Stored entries
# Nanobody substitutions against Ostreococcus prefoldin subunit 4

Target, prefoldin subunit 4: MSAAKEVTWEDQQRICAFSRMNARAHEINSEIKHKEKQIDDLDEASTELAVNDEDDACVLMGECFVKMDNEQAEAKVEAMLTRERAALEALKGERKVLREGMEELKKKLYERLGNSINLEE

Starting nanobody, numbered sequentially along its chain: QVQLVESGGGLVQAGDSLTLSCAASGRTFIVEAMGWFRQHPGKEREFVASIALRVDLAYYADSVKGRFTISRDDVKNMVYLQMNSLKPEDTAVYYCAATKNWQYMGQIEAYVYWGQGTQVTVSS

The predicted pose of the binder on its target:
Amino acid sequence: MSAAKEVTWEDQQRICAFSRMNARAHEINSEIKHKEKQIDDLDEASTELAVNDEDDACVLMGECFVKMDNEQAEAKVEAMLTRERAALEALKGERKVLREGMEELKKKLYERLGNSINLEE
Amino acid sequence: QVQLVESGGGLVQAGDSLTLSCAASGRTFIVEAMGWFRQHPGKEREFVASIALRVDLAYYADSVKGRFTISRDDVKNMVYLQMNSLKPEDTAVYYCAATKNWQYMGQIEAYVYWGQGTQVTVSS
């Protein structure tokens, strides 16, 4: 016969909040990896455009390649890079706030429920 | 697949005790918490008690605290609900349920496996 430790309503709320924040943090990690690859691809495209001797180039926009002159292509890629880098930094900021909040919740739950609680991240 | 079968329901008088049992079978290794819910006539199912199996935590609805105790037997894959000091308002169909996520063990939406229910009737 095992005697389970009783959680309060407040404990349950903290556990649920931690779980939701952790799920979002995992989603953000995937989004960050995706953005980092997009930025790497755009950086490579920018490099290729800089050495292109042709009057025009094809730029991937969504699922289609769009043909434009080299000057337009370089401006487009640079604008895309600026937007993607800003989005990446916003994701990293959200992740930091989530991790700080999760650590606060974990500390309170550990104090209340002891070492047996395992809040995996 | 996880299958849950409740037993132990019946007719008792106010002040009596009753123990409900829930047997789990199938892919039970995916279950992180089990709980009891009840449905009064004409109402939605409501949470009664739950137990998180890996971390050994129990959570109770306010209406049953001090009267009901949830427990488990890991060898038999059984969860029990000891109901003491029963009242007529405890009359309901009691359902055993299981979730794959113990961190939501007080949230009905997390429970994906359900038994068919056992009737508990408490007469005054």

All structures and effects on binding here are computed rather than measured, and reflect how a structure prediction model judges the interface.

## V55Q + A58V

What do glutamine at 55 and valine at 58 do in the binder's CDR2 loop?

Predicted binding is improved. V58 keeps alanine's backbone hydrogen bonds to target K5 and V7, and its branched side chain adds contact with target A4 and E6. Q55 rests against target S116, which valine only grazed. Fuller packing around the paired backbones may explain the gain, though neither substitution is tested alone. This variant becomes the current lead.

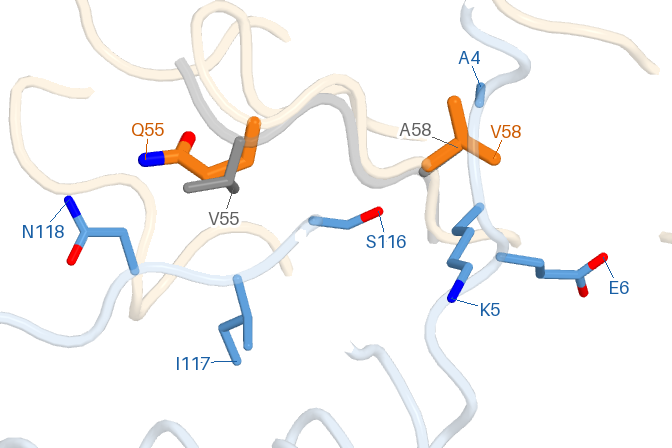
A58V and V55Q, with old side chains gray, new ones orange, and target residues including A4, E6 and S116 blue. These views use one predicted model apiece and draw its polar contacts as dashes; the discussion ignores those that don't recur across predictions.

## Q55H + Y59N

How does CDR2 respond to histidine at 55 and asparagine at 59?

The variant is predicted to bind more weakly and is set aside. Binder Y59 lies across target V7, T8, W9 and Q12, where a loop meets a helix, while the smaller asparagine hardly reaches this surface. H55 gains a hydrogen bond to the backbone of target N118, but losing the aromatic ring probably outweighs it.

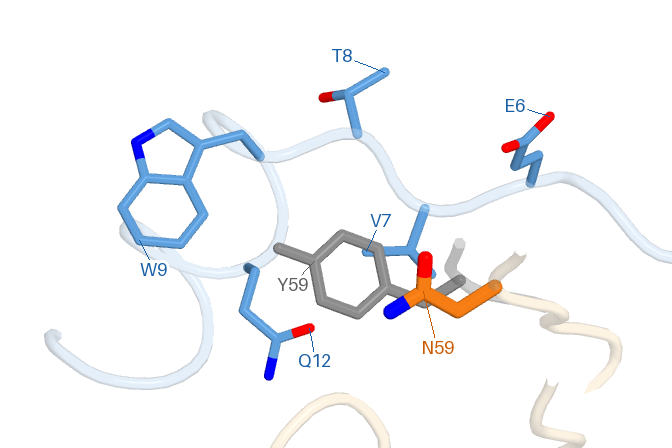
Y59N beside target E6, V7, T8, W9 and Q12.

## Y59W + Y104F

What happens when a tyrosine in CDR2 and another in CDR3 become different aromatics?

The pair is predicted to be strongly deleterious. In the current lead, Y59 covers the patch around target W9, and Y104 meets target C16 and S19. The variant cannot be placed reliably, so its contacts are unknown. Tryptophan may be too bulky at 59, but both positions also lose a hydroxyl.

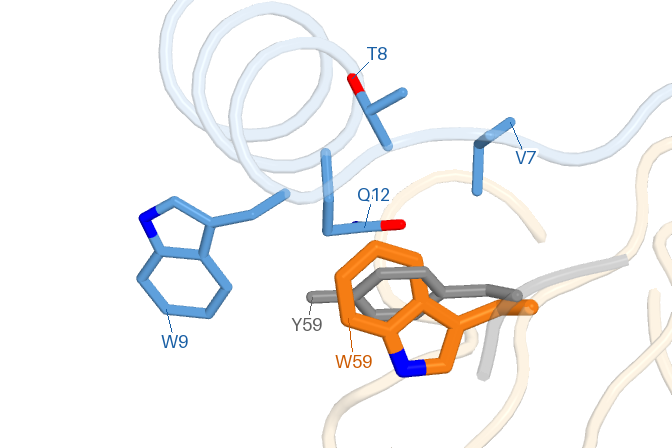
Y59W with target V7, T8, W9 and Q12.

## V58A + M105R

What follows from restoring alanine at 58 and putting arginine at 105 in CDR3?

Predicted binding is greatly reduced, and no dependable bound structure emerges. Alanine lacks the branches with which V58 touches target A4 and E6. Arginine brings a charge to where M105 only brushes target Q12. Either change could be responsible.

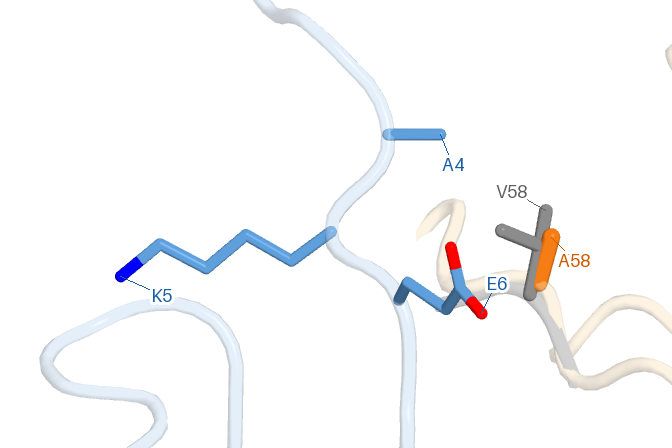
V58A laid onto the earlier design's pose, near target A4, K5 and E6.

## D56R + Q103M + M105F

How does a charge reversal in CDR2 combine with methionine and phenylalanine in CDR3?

Aim of the exercise
Restate the entries above word for word, keeping pictures out of the copy.

Answer space
# Nanobody substitutions against Ostreococcus prefoldin subunit 4

Target, prefoldin subunit 4: MSAAKEVTWEDQQRICAFSRMNARAHEINSEIKHKEKQIDDLDEASTELAVNDEDDACVLMGECFVKMDNEQAEAKVEAMLTRERAALEALKGERKVLREGMEELKKKLYERLGNSINLEE

Starting nanobody, numbered sequentially along its chain: QVQLVESGGGLVQAGDSLTLSCAASGRTFIVEAMGWFRQHPGKEREFVASIALRVDLAYYADSVKGRFTISRDDVKNMVYLQMNSLKPEDTAVYYCAATKNWQYMGQIEAYVYWGQGTQVTVSS

The predicted pose of the binder on its target:
Amino acid sequence: MSAAKEVTWEDQQRICAFSRMNARAHEINSEIKHKEKQIDDLDEASTELAVNDEDDACVLMGECFVKMDNEQAEAKVEAMLTRERAALEALKGERKVLREGMEELKKKLYERLGNSINLEE
Amino acid sequence: QVQLVESGGGLVQAGDSLTLSCAASGRTFIVEAMGWFRQHPGKEREFVASIALRVDLAYYADSVKGRFTISRDDVKNMVYLQMNSLKPEDTAVYYCAATKNWQYMGQIEAYVYWGQGTQVTVSS
């Protein structure tokens, strides 16, 4: 016969909040990896455009390649890079706030429920 | 697949005790918490008690605290609900349920496996 430790309503709320924040943090990690690859691809495209001797180039926009002159292509890629880098930094900021909040919740739950609680991240 | 079968329901008088049992079978290794819910006539199912199996935590609805105790037997894959000091308002169909996520063990939406229910009737 095992005697389970009783959680309060407040404990349950903290556990649920931690779980939701952790799920979002995992989603953000995937989004960050995706953005980092997009930025790497755009950086490579920018490099290729800089050495292109042709009057025009094809730029991937969504699922289609769009043909434009080299000057337009370089401006487009640079604008895309600026937007993607800003989005990446916003994701990293959200992740930091989530991790700080999760650590606060974990500390309170550990104090209340002891070492047996395992809040995996 | 996880299958849950409740037993132990019946007719008792106010002040009596009753123990409900829930047997789990199938892919039970995916279950992180089990709980009891009840449905009064004409109402939605409501949470009664739950137990998180890996971390050994129990959570109770306010209406049953001090009267009901949830427990488990890991060898038999059984969860029990000891109901003491029963009242007529405890009359309901009691359902055993299981979730794959113990961190939501007080949230009905997390429970994906359900038994068919056992009737508990408490007469005054």

All structures and effects on binding here are computed rather than measured, and reflect how a structure prediction model judges the interface.

## V55Q + A58V

What do glutamine at 55 and valine at 58 do in the binder's CDR2 loop?

Predicted binding is improved. V58 keeps alanine's backbone hydrogen bonds to target K5 and V7, and its branched side chain adds contact with target A4 and E6. Q55 rests against target S116, which valine only grazed. Fuller packing around the paired backbones may explain the gain, though neither substitution is tested alone. This variant becomes the current lead.

A58V and V55Q, with old side chains gray, new ones orange, and target residues including A4, E6 and S116 blue. These views use one predicted model apiece and draw its polar contacts as dashes; the discussion ignores those that don't recur across predictions.

## Q55H + Y59N

How does CDR2 respond to histidine at 55 and asparagine at 59?

The variant is predicted to bind more weakly and is set aside. Binder Y59 lies across target V7, T8, W9 and Q12, where a loop meets a helix, while the smaller asparagine hardly reaches this surface. H55 gains a hydrogen bond to the backbone of target N118, but losing the aromatic ring probably outweighs it.

Y59N beside target E6, V7, T8, W9 and Q12.

## Y59W + Y104F

What happens when a tyrosine in CDR2 and another in CDR3 become different aromatics?

The pair is predicted to be strongly deleterious. In the current lead, Y59 covers the patch around target W9, and Y104 meets target C16 and S19. The variant cannot be placed reliably, so its contacts are unknown. Tryptophan may be too bulky at 59, but both positions also lose a hydroxyl.

Y59W with target V7, T8, W9 and Q12.

## V58A + M105R

What follows from restoring alanine at 58 and putting arginine at 105 in CDR3?

Predicted binding is greatly reduced, and no dependable bound structure emerges. Alanine lacks the branches with which V58 touches target A4 and E6. Arginine brings a charge to where M105 only brushes target Q12. Either change could be responsible.

V58A laid onto the earlier design's pose, near target A4, K5 and E6.

## D56R + Q103M + M105F

How does a charge reversal in CDR2 combine with methionine and phenylalanine in CDR3?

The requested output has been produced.